Problems and challenges that the global logistics provider will face while implementing this simulation algorithm :
The accurate numbers had been provided which would act as the data involved in the order picking problems. The trolleys or fangos have a minimum and maximum capacity of carrying cartons, out of which, few are positioned on the weighing scales of the trolleys. The weighing scales are utilized in enhancing the picking accuracy by issuing a statutory alarm signal which is generated when the weight of the picked goods is different from that of the master data.

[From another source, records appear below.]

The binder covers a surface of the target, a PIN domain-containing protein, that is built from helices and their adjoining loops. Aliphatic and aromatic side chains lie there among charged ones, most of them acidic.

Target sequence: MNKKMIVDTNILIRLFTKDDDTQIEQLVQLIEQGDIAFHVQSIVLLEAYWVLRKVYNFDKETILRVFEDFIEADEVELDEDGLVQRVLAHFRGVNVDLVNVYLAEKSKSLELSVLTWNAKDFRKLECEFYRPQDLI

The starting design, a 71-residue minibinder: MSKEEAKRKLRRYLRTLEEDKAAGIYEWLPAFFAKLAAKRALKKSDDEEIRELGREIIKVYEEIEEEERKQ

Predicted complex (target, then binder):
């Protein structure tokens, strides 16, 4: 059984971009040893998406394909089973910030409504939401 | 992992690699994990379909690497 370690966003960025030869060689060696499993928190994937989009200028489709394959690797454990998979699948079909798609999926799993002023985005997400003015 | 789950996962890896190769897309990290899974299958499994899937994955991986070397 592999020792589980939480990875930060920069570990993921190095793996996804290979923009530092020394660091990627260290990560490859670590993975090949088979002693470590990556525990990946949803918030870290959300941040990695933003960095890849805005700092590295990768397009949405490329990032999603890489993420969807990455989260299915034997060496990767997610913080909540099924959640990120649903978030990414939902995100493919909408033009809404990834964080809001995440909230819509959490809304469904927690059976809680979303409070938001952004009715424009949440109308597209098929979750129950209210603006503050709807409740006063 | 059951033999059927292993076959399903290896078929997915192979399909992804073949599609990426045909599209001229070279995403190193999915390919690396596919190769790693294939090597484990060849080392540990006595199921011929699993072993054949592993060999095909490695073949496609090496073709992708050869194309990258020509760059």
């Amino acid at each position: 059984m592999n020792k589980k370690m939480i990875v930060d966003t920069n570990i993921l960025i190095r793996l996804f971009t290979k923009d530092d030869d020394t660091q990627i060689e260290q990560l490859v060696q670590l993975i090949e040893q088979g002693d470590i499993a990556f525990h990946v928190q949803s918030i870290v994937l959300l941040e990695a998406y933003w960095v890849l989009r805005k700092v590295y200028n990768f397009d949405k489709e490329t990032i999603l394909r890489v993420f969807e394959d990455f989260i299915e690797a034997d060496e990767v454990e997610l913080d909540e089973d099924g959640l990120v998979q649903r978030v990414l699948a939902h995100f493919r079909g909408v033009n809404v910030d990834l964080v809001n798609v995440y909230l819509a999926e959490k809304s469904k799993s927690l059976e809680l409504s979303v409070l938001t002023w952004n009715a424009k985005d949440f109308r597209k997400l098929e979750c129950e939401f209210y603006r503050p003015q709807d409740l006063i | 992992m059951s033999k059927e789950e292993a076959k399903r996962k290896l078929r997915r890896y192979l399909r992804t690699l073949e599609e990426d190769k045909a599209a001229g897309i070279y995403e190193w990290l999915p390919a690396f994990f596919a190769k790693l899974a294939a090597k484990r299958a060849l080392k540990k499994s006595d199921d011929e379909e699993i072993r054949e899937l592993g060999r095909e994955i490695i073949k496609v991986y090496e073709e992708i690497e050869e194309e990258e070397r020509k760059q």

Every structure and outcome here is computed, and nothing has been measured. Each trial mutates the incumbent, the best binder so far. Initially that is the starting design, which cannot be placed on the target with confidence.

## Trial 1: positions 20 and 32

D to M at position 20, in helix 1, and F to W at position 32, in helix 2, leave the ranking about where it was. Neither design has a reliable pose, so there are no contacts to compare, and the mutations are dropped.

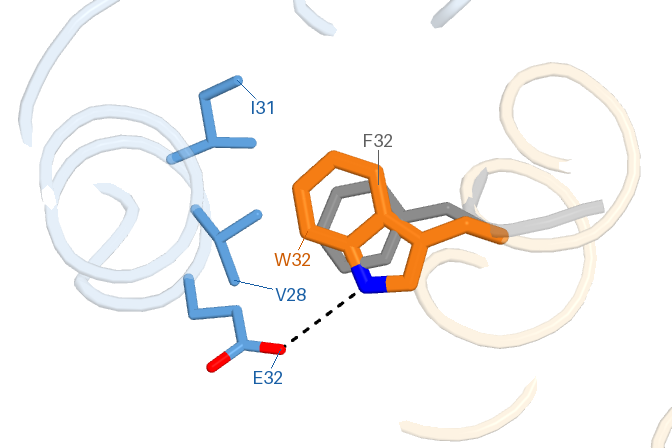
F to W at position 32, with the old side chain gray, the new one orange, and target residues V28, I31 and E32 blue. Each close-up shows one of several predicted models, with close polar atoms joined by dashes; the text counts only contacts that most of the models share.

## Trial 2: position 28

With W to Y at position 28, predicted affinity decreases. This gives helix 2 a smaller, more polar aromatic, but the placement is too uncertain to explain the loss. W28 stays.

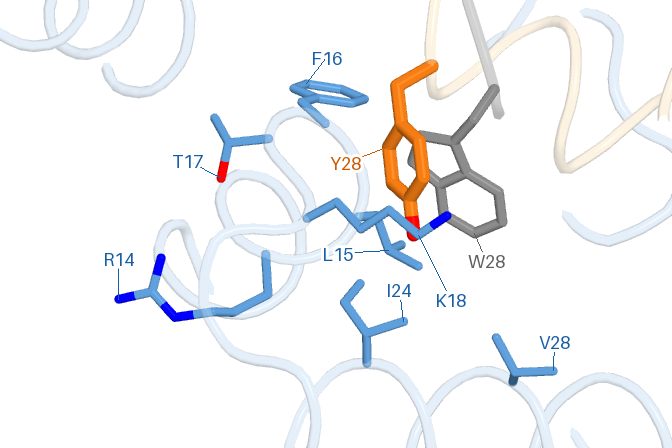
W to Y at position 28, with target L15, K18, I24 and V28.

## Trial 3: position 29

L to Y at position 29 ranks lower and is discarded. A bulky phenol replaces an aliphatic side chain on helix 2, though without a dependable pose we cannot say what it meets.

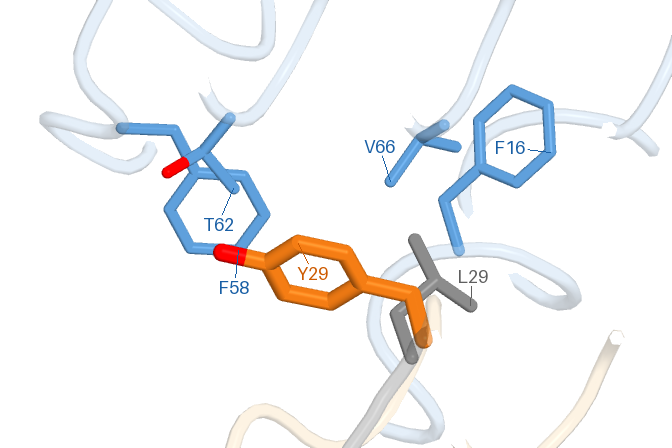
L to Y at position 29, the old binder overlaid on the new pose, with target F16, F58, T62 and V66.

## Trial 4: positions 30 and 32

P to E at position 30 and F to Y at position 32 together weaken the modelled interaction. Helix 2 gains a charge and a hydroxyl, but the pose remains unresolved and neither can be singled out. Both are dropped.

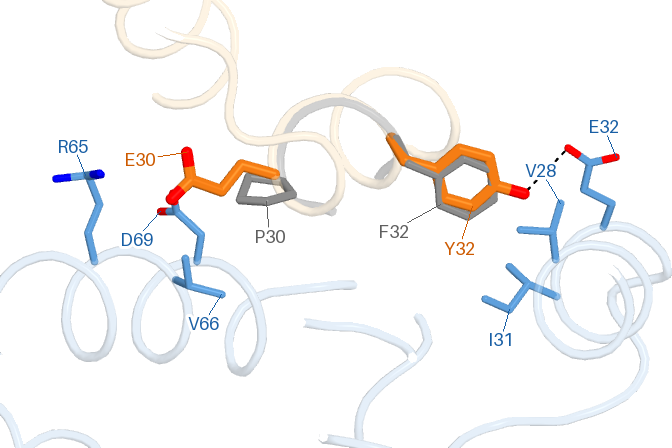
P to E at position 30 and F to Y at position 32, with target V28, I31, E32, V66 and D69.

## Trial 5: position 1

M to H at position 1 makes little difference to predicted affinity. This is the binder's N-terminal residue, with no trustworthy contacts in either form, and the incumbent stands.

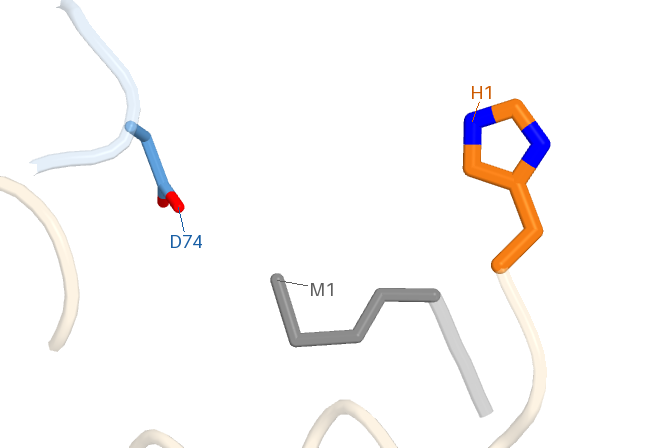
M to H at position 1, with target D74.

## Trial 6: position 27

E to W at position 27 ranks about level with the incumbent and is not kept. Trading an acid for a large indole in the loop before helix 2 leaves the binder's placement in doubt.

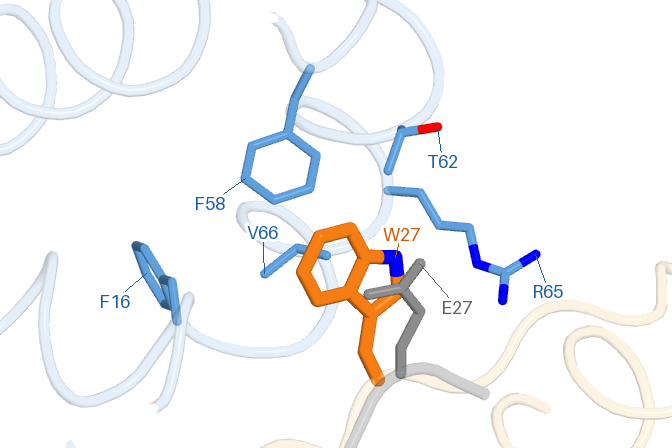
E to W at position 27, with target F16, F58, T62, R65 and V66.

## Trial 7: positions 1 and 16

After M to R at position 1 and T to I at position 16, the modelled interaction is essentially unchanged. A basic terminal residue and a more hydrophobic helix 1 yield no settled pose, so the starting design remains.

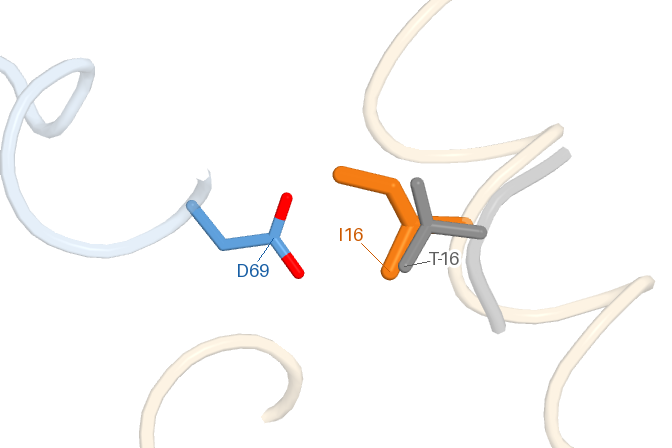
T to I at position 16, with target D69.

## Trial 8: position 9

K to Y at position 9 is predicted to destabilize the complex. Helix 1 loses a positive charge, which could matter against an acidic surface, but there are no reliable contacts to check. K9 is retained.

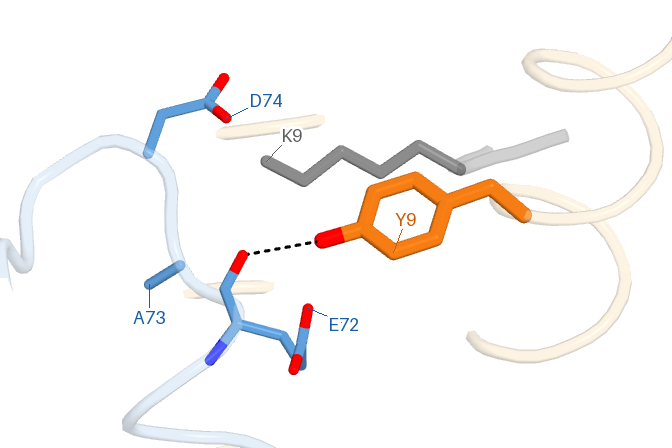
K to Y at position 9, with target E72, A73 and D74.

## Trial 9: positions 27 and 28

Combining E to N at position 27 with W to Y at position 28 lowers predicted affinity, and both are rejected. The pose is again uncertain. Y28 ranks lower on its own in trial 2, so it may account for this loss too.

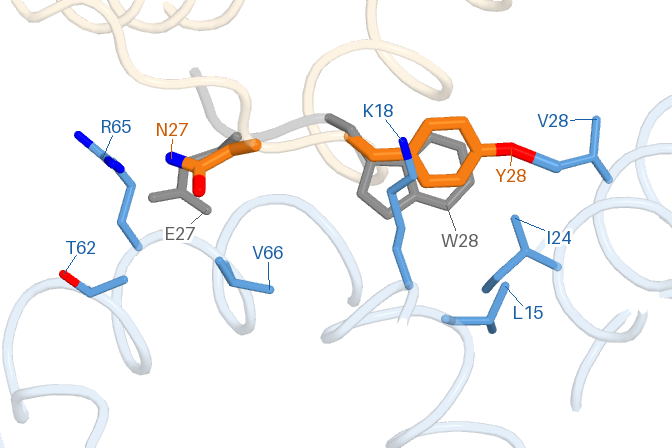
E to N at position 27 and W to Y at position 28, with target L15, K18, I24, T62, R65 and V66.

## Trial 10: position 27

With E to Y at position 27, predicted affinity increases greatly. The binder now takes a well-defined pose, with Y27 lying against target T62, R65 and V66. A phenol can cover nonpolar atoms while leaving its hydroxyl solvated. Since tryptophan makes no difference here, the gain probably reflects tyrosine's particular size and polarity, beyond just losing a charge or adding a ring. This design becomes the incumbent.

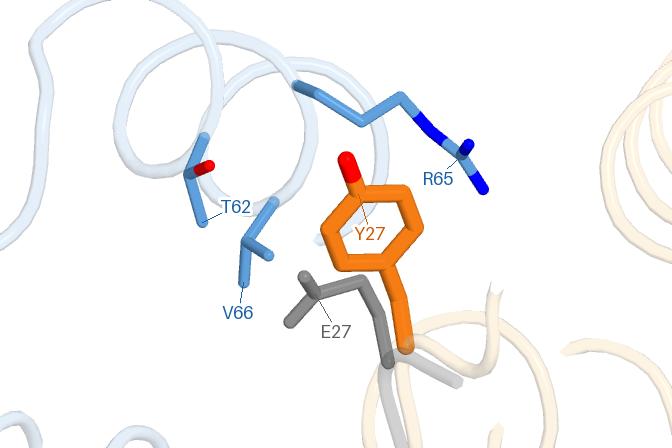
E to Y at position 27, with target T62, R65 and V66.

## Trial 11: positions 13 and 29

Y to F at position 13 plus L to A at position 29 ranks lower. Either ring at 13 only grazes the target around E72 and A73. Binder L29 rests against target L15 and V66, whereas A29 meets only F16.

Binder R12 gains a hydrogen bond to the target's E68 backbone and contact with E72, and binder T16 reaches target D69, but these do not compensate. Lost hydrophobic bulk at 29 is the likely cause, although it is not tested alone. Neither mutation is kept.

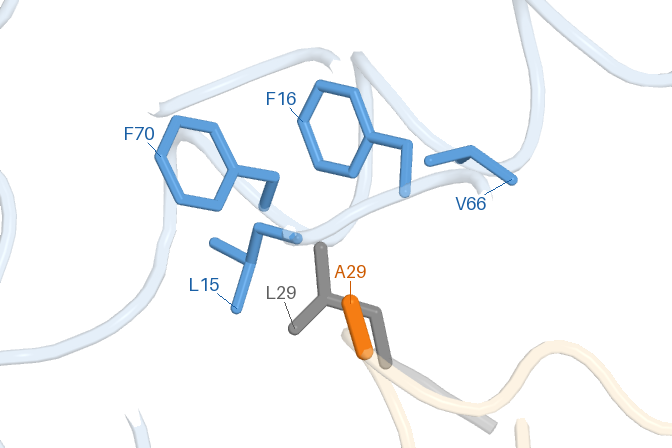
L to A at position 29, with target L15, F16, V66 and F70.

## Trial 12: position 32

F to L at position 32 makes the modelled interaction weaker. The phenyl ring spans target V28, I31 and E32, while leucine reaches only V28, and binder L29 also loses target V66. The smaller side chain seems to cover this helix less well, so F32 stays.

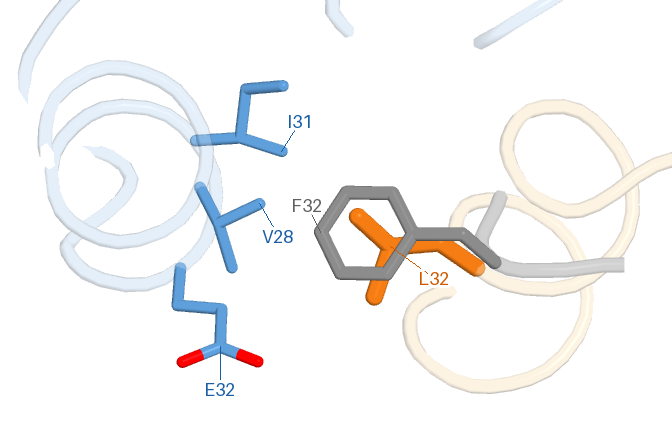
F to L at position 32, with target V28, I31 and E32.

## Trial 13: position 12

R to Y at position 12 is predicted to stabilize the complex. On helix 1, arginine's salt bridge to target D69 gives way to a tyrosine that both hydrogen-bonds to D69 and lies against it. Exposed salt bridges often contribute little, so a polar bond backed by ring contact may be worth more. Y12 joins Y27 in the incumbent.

An operator is engaged with the task of filling in the cartons which are positioned on the scales of the trolleys and when one carton is loaded with products or items, it is swapped with the next empty carton in which the filling procedure is performed. Therefore, only the maximum number of cartons that the trolleys can carry at any given point of time is always available for simultaneous filling. The articles or the items of the cartons can be positioned at any location which is present along the operator’s route. Thus, it springs the need for an algorithm for establishing optimal picking tours to serve incoming orders.
Solutions to the multi-order picking process :
The required algorithm that can do away with all the complexities and complications resulting from the glitches in the executions of multi-order picking, is needed to be developed. The best company or organization should be provided with the case study data and employed with the task of developing this intuitive algorithm. The algorithm would consist of an idea that operates on the fundamental that the operator’s route is always straight so that the operator does not need to go back after swapping cartons. Therefore a maximum number of cartons cannot be assigned to a single order-picking tour and instead cartons may contain items from the initial as well as final locations of the tour and should not be swapped until full.
The experts engaged with the task of developing the appropriate algorithm should run or test the algorithm on a simulation model of the warehouse to test its efficiency before employing it in real-time functions of the warehouse. The detailed simulation model should highlight the entire layout of the warehouse including the places of storage, movement of trolley operators, inbound orders, trolley operations as well as service levels.
The optimization of the routes followed by the operators can be modified depending on a couple of criteria :
- Maximizing average cartons quantity per tour
- Maximizing article overlap in each tour which highlights the preference of selecting the same articles for multiple cartons in a single tour.
The output data which would result from the algorithm after feeding this input data would contain the number of cartons which can be successfully filled per tour, the average utilization of a trolley as well as the determination of the meantime of a tour.
Results of implementing the perfect algorithm :
The output statistics generated from the algorithm after implementing it to the simulation models of the warehouse, explicitly display the improvement of trolley utilization rate by almost 150% as compared to the former trolley utilization rate. Of course, this included the suggested inclusion of the remodeling of layout configuration, equipment, and movement algorithm. This model can thus be imposed with the task of choosing the perfect warehouse layout and improved design for article distribution in the warehouse. The trolley utilization rate and the trolley numbers would also define a balance between the staff workloads and the service levels.
Thus it is extremely essential in the wake of the modern and mechanized warehouses to develop a sustaining algorithm that can develop the optimization in procedures like service level, trolley utilization, and workforce efficiency. This would also result in the modification of the warehousing design according to the data generated from the implementation of the algorithm.